A team of scientists from Johns Hopkins and other institutions report that restoring tiny, hair-like structures to defective cells in the olfactory system of mice is enough to restore a lost sense of smell. The results of the experiments were published online this week in Nature Medicine, and are believed to represent the first successful application of gene therapy to restore this function in live mammals.
An expert in olfaction, Randall Reed, professor of molecular biology and genetics and co-director of the Center for Sensory Biology at the Johns Hopkins Institute for Basic Biomedical Sciences, cautions that researchers are still years away from applying the same therapy in people and that, if and when it comes, it will likely be most effective for those who suffer from anosmia (lack of smell) due to inherited genetic disorders. “But our work has already contributed to a better understanding of the cellular factors involved in anosmia, and that will give us insights into other neurological disorders, as well,” he says.
The mice used in the current study carried a genetic mutation that destroyed the production of a protein critical for the functioning of cilia in the cells responsible for smell, called olfactory sensory neurons. These specialized cells each display several of the protruding, hair-like structures that contain receptors for odorants. Without functional cilia, the cells become a broken link in the chain of events necessary for proper odor detection in the environment, the researchers explain.
Beginning with a common cold virus, which readily infects the cells of the nasal cavity, researchers replaced some of the viral genes with a corrected version of the defective cilia gene. They then infected smelling-impaired mice with the altered virus, delivering the corrected gene to the olfactory neural cells that needed it.
At the cellular level, scientists saw a restoration of proper chemical signaling between nerve cells after the treated mice were stimulated with various odorants. Perhaps even more indicative of their success, Reed says, was the 60 percent increase in body weight that the mice experienced once they could smell their meals, leading to increased appetite. Many people with anosmia lose weight because aromas play a significant part in creating appetite and food enjoyment.
Researchers are optimistic about the broader implications of this work, Reed notes, because cilia are not only important to olfactory cells, but also to cells all over the body, from the kidney to the eye.

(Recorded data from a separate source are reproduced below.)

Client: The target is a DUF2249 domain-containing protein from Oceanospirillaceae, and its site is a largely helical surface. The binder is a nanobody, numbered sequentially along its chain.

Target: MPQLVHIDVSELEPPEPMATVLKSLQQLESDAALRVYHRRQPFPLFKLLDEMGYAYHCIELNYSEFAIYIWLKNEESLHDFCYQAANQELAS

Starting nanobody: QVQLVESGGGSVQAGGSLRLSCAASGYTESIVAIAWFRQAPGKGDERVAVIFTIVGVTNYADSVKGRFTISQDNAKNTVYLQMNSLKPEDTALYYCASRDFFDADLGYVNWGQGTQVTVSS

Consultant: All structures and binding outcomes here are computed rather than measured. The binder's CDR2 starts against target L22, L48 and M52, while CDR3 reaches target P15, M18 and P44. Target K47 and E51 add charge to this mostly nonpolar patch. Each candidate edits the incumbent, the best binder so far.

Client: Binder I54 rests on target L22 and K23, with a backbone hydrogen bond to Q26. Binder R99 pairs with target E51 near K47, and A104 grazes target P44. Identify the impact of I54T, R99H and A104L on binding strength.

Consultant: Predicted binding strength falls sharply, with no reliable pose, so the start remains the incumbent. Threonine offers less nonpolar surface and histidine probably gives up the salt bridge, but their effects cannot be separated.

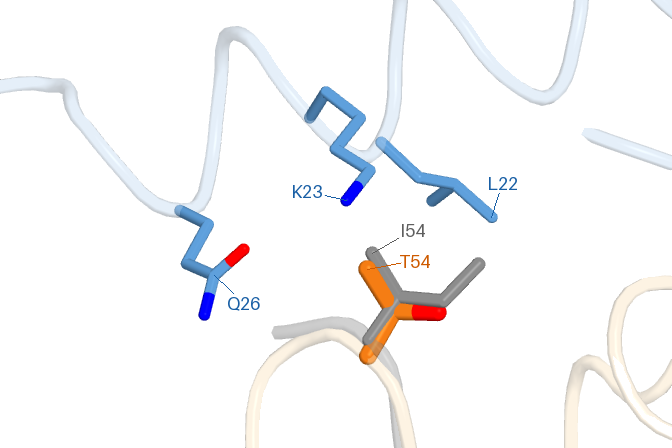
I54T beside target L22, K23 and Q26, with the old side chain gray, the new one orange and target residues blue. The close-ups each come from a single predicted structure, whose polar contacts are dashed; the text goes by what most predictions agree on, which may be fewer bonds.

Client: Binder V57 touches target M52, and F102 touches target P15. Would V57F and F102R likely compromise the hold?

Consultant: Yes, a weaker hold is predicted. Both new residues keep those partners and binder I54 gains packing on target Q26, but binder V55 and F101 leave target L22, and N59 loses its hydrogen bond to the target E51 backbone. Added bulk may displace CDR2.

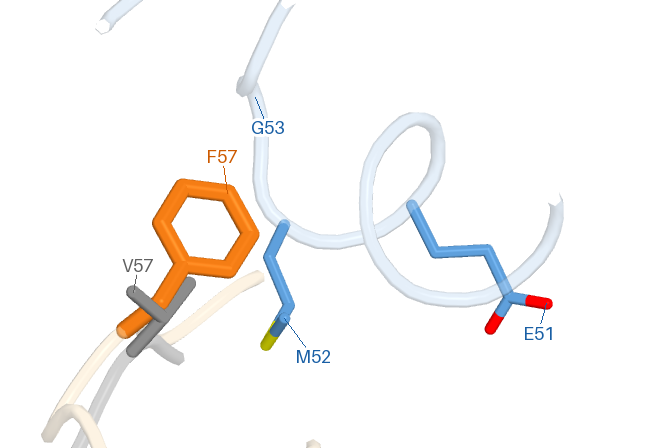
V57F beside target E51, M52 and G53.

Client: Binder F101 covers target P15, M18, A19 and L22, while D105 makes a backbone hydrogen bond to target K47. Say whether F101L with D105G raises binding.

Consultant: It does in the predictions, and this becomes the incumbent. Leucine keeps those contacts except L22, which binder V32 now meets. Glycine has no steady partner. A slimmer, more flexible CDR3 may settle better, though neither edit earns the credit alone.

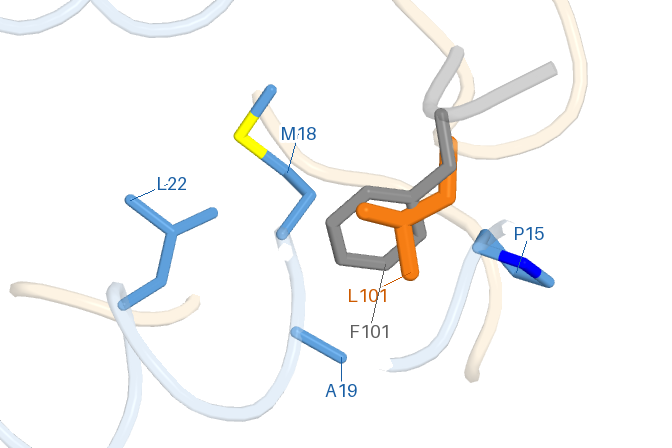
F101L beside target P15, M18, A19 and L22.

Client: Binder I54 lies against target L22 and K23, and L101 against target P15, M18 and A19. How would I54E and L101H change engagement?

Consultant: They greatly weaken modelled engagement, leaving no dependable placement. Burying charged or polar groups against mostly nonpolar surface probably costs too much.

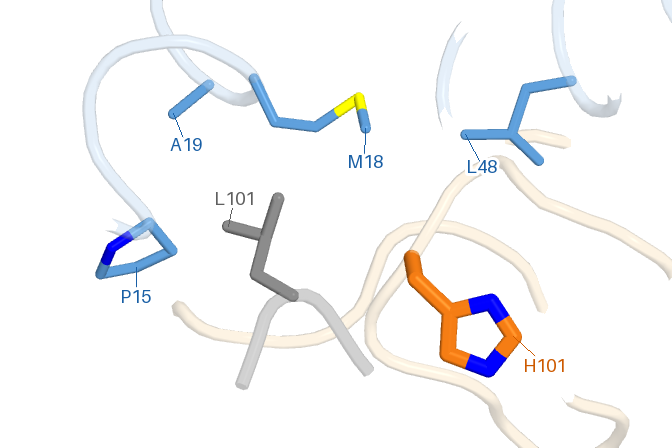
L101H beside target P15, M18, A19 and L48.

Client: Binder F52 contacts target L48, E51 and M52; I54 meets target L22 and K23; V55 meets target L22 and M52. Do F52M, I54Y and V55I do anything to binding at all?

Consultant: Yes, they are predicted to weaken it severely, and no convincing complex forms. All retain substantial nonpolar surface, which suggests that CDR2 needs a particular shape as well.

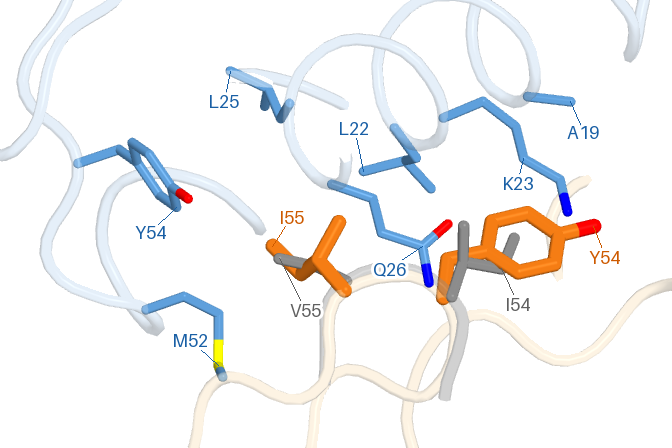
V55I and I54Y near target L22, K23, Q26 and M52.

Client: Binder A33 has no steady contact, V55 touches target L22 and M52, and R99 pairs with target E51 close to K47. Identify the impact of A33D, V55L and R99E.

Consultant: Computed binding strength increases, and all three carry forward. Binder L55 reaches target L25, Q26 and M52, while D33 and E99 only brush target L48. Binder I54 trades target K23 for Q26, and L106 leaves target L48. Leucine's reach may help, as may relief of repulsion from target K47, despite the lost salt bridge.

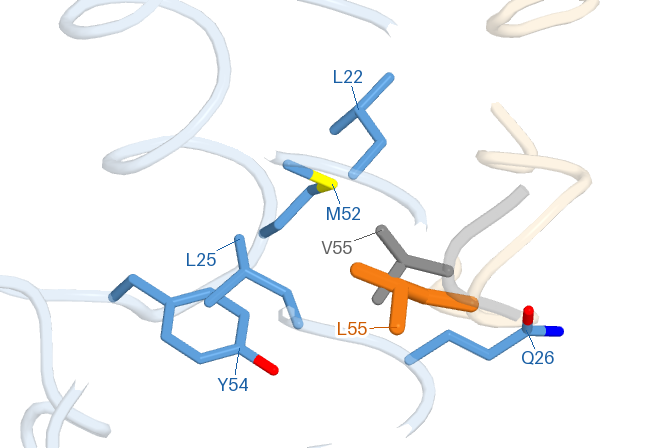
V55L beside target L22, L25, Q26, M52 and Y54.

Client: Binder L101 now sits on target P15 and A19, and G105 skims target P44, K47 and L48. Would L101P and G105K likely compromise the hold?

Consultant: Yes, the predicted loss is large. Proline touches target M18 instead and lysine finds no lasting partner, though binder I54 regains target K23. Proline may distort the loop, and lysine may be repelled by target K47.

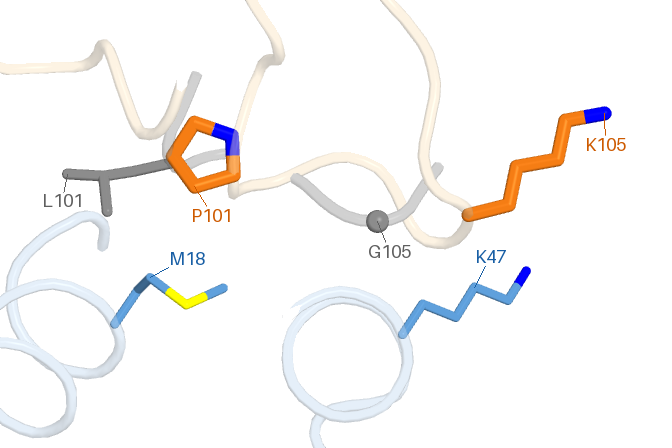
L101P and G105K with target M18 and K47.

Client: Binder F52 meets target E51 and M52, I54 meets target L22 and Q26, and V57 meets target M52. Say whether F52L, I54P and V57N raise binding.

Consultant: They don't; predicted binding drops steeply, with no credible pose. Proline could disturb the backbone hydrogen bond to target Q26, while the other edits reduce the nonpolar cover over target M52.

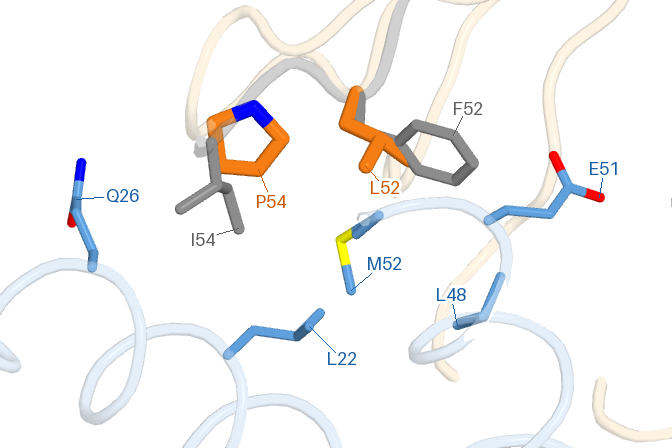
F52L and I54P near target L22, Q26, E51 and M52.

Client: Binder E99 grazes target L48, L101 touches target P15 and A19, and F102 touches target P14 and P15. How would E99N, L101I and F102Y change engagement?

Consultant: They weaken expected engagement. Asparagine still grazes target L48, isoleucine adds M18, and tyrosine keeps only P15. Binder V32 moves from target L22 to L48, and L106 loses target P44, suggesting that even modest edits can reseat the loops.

The fact that they were able to treat live mice with a therapy that restored cilia function in one sensory system suggests that similar techniques could be used to treat cilia disorders elsewhere.
“We also hope this stimulates the olfactory research community to look at anosmia caused by other factors, such as head trauma and degenerative diseases,” says senior author Jeffrey Martens, an associate professor of pharmacology at the Univ. of Michigan. “We know a lot about how this system works – now have to look at how to fix it when it malfunctions.”
The study was funded by the National Institutes of Health: National Institute on Deafness and Other Communication Disorders, National Institute of Diabetes and Digestive and Kidney Diseases, National Institute of Child Health and Human Development and National Eye Institute. Additional funding sources included L’Agence Nationale de la Recherche and the European Community’s Seventh Framework Programme.